Maternal mortality remains a universally recognized public health priority, despite efforts and some success in addressing this issue. Sierra Leone currently has the highest maternal mortality rates in the world, where deaths from preventable childbirth complications are six times higher than the global average.
According to UNICEF’s latest report, in Sierra Leone, 1 in 17 mothers has a lifetime risk of dying in connection to childbirth compared to 1 out of 30,000 being at risk in Sweden. A Sierra Leonean woman is 300-400 times more likely to die from childbirth and is listed as one of the worst places to give birth alongside Chad, Central Republic of Africa, Nigeria and South Sudan.
The Problem: Women in developing countries suffer the most because of inaccessibility to facilities and skilled medical personnel. With younger women in rural areas being the most vulnerable. Founder, Saibatu Mansaray says, “no woman, despite geographic, economic, or literacy status should die from the complications of childbirth.”

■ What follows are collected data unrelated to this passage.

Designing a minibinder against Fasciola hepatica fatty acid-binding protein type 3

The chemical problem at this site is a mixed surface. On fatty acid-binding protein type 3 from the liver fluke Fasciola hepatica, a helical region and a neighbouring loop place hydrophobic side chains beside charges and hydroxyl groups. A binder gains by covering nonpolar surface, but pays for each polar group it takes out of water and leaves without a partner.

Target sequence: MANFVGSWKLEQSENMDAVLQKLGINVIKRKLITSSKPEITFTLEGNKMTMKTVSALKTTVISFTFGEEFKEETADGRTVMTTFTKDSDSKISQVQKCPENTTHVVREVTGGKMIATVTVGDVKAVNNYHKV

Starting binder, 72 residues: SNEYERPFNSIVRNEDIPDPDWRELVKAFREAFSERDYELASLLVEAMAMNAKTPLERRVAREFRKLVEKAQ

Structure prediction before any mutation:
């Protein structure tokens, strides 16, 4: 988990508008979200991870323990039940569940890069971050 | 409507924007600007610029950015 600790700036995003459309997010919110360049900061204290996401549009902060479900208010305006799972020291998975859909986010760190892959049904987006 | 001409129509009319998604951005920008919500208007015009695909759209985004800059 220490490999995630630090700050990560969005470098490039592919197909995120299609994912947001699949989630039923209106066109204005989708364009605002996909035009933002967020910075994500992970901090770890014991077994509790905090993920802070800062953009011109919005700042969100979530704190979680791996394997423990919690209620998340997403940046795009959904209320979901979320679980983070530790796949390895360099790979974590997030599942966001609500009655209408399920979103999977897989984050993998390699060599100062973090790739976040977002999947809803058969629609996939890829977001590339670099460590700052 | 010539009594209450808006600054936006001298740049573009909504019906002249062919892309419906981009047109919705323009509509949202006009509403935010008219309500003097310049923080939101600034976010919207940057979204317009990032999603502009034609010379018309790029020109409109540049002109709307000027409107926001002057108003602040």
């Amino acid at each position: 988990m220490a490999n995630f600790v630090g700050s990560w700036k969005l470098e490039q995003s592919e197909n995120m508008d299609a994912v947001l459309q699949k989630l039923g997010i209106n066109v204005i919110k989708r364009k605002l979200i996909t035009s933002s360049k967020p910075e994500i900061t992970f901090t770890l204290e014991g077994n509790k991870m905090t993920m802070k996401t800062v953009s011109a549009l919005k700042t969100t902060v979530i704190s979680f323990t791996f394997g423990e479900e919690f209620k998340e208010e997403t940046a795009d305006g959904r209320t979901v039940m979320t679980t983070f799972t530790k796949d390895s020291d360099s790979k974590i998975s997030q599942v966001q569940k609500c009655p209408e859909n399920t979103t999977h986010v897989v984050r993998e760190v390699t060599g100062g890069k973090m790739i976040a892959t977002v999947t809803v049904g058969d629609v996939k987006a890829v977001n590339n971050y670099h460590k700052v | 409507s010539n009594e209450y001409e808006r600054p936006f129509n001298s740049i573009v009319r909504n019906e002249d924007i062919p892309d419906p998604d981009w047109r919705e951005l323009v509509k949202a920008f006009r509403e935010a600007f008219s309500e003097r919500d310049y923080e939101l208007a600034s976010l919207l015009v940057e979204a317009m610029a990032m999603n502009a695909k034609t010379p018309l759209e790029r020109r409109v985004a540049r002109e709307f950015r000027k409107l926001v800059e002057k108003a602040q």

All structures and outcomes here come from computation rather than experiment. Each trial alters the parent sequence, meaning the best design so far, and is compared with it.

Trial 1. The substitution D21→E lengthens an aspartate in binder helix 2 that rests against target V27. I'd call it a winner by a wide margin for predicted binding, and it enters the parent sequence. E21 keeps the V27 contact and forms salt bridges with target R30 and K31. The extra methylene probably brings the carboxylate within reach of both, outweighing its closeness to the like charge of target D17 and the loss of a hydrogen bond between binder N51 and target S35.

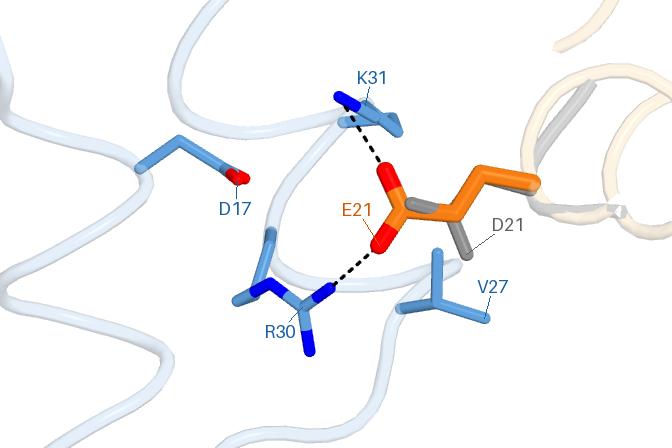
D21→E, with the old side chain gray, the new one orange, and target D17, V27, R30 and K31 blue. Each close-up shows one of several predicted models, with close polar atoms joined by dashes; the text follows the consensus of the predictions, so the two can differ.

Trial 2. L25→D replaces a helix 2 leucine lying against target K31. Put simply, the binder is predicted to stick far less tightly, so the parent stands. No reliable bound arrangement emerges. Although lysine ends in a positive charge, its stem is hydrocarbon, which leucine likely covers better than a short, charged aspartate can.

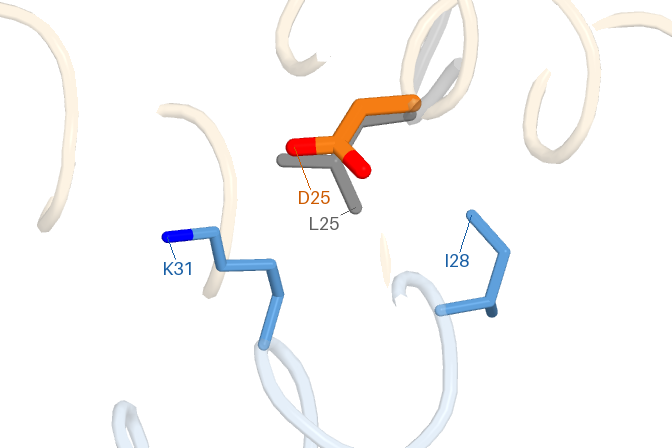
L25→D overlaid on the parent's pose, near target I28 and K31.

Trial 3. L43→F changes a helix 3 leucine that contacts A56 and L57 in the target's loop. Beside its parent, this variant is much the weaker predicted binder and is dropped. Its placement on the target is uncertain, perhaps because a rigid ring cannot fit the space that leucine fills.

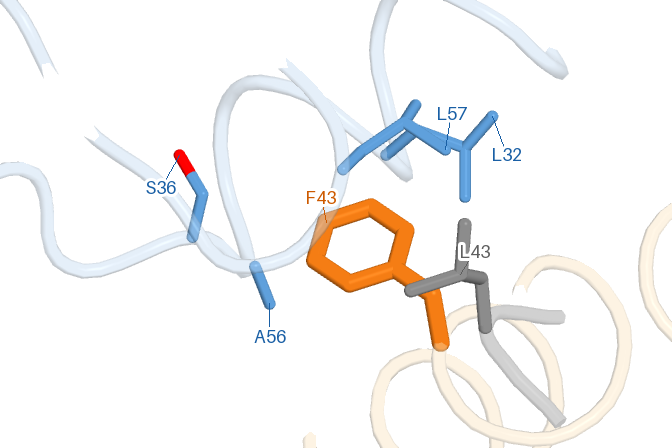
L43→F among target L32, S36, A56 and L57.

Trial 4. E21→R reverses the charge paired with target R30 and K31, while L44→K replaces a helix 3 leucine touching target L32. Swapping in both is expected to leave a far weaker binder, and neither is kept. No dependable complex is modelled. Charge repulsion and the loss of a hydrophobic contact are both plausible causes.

The Opportunity: The Mansaray Foundation is immediately positioned to effect change by partnering with InovCares and CEO/Founder, Mohamed Kamara. Through this groundbreaking partnership, InovCares will provide 24/7 obstetric telehealthcare throughout the region. Kamara, a native Sierra Leonean, says, “We can not allow Sierra Leonean women to be forgotten, they deserve the best possible care.”
Sierra Leone leads the world with the highest maternal mortality rates (1,360 of every 100,000 live births). It has only 1.2 obstetric and newborn facilities per every 500,000 (the UN’s recommendation is 5 for every 500,000). WHO estimates that three quarters of maternal fatalities and complications can be prevented with access to the right medical staff and facilities.
Our Vision: A Sierra Leone where the maternal mortality rate is among the lowest five in Africa (Egypt, Morocco, Libya, Botswana and South Africa).
Our Mission: To utilize a simple, scalable and sustainable health-systemic approach to prevent maternal mortality, promote maternal health, and prolong the quality of life of rural women in Sierra Leone through multi-stakeholder partnerships that is in line with global best practices.
Strategic Priorities: Nested under 3 pillars:(1) Improve access to care; (2) Improve service delivery systems; and (3) Improve quality of care.
The initiative is the latest step in the long line of public service by Sierra Leone-native Saibatu Mansaray, a retired United States Army officer after 23-years of service and two tours of duty to Iraq.
Mansaray served as a White House Physician Assistant and Tactical Medical Officer to President Obama and Vice President Biden followed by Director of Medical Operations and Military Aide to two Vice Presidents. Upon retiring, Mansaray joined Vice President Pence’s team as his Director of Advance. Her final assignment was as a White House senior executive and Assistant Director for Public Health at the Office of National Drug Control Policy.